Exhibition by Kitano Tsunetomi
Exhibition by Kitano Tsunetomi

Exhibition – The Export Articles At Minatogawa Boeki Seisanhin Kyoshin-Kai by Kitano Tsunetomi

Exhibition is a Japanese vintage art poster in the art nouveau style, depicting an attractive young lady floating in mid air with a bouquet of cherry blossoms in her left hand.

It appears as she is spreading about some of the cherry blossoms with her right hand as the wind blows them away as well as her long black hair.

In the background we can see an island village along the coast with many boats of all sizes in the water; while the foreground has different flags criss-crossing each other on the left, and Japanese writing on the left.

This is a retouched digital art old masters reproduction of a public domain image.

Info Below From Wikipedia.org

Kitano Tsunetomi initially made printing plates for illustrations in newspapers. At 17 he went to Osaka to become a painter.

He now designed illustrations for stories that appeared in newspapers. His large-format advertising posters with beautiful women also found recognition.

In 1910 his picture “Assembly of the Beetles” (す だ く 虫, Sudaku mushi) and the following year the picture “Sunshine in the Rain” (日照 雨, Sobae) were awarded a 3rd prize at the Bunter exhibition.

With that he had established himself as a painter in the Nihonga style.

In 1914 Kitano exhibited the picture “The Thread of Request” (願 い の 糸, Negai no ito) at the resurrected Inten exhibition .

From then on he remained connected to this series of exhibitions and belonged, together with the Tokyo Kaburagi Kiyokata and Uemura Shōen in Kyoto, to the prominent painters of beautiful women.

Since Kitano initially portrayed “magical” beautiful women, he was counted among the wing of painting that dealt with the unusual, the “Gadan no Akuma-ha” (画壇 の 悪 魔 派).

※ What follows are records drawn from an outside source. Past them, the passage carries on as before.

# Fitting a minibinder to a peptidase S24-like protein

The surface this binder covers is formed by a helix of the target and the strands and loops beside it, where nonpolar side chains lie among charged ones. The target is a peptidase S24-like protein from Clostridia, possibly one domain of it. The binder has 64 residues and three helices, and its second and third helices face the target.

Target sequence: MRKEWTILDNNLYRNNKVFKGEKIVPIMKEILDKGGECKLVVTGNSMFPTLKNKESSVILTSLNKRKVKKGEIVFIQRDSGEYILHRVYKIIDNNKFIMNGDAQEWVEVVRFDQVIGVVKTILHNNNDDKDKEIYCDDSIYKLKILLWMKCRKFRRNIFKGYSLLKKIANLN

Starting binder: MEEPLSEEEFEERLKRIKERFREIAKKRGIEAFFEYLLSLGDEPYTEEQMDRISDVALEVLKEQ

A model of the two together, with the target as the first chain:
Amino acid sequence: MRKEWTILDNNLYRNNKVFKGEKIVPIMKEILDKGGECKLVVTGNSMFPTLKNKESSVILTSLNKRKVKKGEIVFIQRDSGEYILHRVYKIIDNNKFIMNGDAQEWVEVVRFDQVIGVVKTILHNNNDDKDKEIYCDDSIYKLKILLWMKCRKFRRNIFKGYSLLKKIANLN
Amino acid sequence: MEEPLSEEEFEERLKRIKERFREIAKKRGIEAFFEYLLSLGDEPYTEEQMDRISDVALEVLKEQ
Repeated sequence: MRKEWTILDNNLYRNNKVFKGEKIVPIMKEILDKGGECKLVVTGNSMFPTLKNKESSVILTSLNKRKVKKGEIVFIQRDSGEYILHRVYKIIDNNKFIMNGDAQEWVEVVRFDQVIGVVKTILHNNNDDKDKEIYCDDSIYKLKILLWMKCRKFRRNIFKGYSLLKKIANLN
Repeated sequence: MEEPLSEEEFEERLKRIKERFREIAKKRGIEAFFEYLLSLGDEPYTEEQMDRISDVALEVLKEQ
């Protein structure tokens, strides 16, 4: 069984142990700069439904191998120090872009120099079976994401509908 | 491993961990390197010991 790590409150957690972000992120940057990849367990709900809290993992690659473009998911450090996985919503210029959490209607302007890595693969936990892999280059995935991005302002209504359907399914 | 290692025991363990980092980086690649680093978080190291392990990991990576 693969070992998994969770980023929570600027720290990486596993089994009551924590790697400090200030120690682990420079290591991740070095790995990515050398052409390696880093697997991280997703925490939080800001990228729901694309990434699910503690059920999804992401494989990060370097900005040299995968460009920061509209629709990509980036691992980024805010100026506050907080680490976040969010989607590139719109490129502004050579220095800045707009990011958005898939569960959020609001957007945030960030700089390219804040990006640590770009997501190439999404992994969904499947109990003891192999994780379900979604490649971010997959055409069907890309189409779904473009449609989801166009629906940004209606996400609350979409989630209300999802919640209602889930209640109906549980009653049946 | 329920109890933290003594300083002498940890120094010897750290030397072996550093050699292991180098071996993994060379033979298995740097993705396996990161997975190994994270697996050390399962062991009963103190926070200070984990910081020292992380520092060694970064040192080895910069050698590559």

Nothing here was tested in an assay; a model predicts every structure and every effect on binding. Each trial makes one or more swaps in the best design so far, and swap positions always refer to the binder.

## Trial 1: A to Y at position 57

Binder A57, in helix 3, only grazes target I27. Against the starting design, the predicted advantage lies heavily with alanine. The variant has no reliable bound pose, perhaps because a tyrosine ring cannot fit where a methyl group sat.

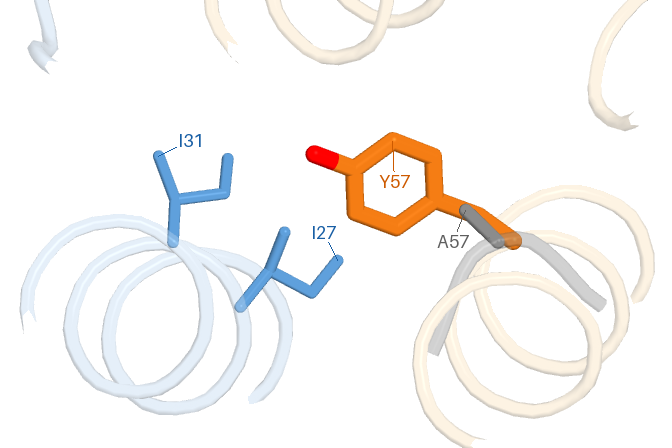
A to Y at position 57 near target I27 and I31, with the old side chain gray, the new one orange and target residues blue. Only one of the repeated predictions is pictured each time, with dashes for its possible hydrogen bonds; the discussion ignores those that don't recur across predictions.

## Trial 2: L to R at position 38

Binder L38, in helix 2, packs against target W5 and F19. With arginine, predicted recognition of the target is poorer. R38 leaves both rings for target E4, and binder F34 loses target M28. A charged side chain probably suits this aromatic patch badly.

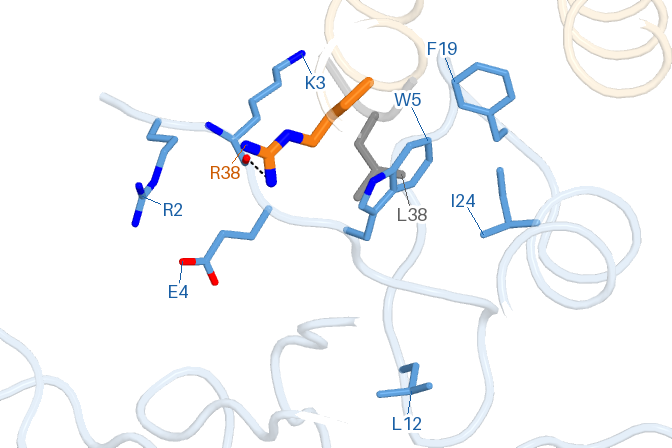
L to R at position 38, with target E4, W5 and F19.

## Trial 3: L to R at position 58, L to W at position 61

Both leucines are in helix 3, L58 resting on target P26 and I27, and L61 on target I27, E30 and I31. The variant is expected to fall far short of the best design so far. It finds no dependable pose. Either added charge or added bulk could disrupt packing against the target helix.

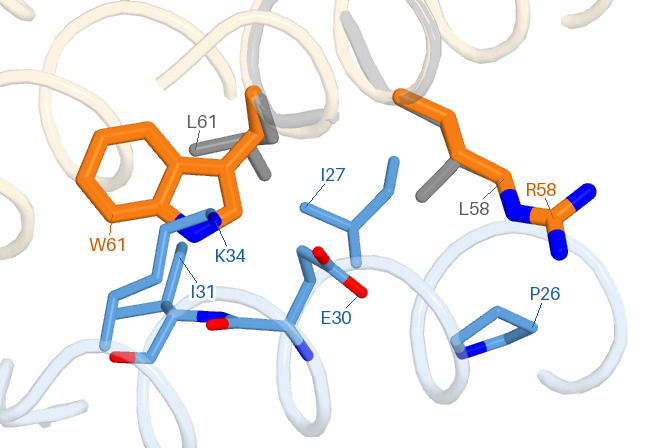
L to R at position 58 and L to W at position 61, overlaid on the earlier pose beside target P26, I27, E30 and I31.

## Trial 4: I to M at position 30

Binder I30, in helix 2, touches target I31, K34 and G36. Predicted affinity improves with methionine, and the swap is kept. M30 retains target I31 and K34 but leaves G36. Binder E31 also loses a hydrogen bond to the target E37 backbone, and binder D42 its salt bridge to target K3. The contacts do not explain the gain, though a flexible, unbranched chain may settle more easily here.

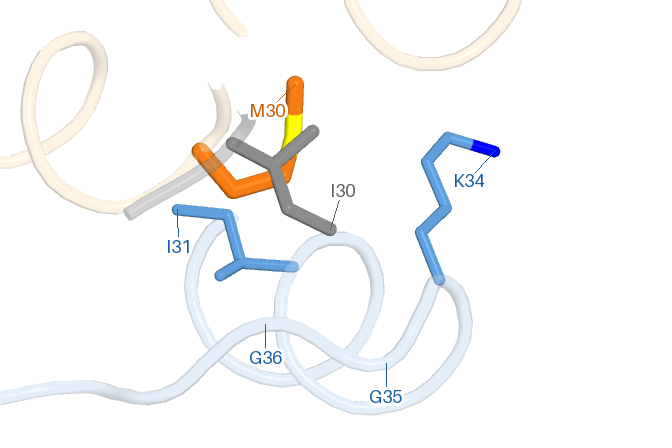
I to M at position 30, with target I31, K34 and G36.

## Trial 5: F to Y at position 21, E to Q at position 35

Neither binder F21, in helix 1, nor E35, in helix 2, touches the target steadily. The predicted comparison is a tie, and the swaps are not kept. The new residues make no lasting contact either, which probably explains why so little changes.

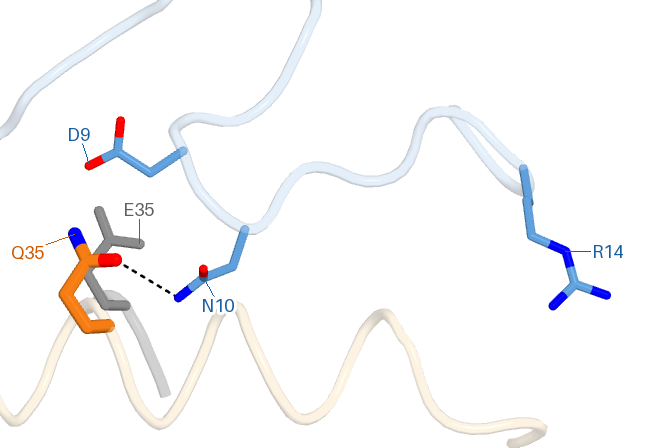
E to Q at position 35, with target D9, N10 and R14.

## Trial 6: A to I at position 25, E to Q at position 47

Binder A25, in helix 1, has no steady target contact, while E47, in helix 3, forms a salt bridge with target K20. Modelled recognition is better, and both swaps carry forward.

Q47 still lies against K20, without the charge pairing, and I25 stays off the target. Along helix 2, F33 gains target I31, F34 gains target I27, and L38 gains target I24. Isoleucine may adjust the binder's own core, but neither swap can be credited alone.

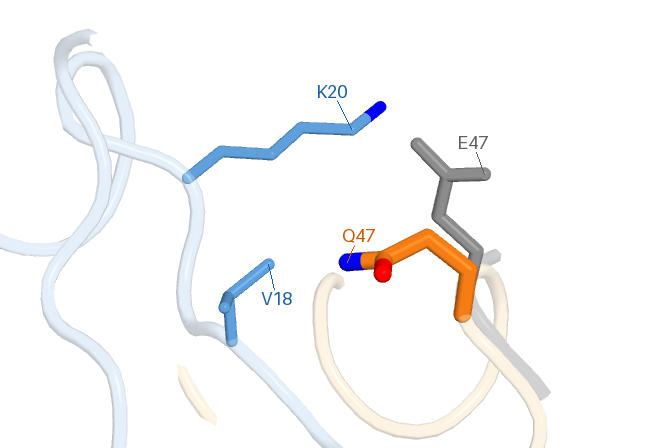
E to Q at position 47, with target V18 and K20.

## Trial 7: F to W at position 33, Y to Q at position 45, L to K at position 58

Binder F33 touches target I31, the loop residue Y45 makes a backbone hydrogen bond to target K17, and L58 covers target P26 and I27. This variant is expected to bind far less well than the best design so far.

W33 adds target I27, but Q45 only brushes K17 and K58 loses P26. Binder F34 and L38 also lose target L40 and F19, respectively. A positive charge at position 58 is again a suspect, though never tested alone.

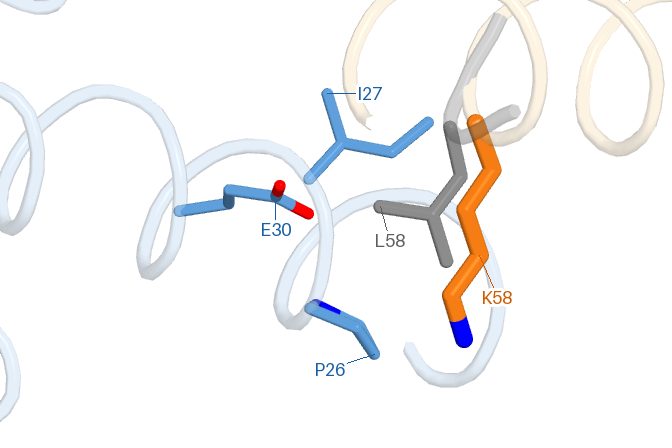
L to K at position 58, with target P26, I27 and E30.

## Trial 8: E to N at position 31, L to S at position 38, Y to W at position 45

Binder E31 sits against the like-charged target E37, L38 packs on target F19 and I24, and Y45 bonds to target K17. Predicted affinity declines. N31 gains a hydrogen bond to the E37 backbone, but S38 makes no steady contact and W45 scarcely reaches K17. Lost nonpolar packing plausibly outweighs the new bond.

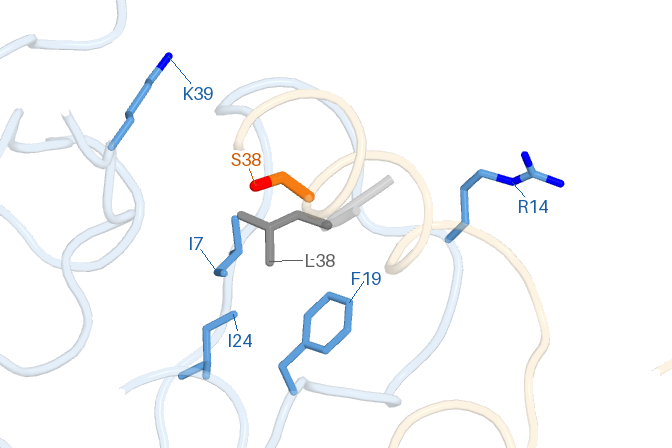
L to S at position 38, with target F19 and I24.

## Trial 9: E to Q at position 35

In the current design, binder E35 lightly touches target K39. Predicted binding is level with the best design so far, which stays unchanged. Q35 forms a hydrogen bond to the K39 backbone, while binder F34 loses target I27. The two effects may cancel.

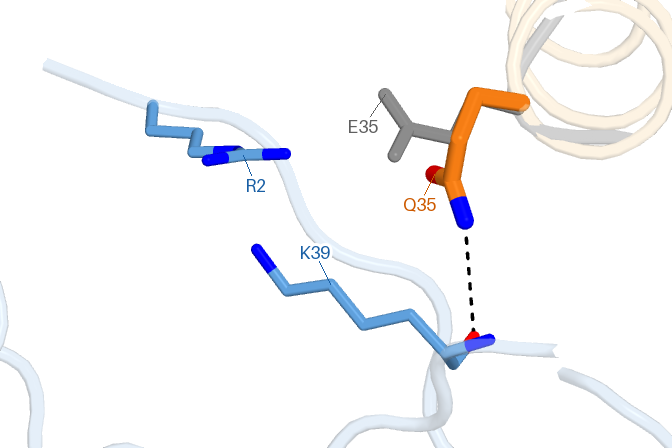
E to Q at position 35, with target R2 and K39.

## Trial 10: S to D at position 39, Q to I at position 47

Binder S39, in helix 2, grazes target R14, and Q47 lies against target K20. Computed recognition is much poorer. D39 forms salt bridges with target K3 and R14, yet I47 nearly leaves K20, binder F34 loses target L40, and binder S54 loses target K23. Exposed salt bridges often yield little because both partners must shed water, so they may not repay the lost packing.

From the middle Taishō period, the picture of the Yodogimi should be emphasized, which has a new depth of representation.

With the Shōwa period, Kitano captured modern Japan in a fresh way.

Kitano was shown in 1931 at the “Exhibition of Japanese Painting” in Berlin. In 1989 the Japanese Post issued two postage stamps for 62 yen each with a dancer from the “Awa Odori”, the festive procession in Tokushima Prefecture (historically Awa Province).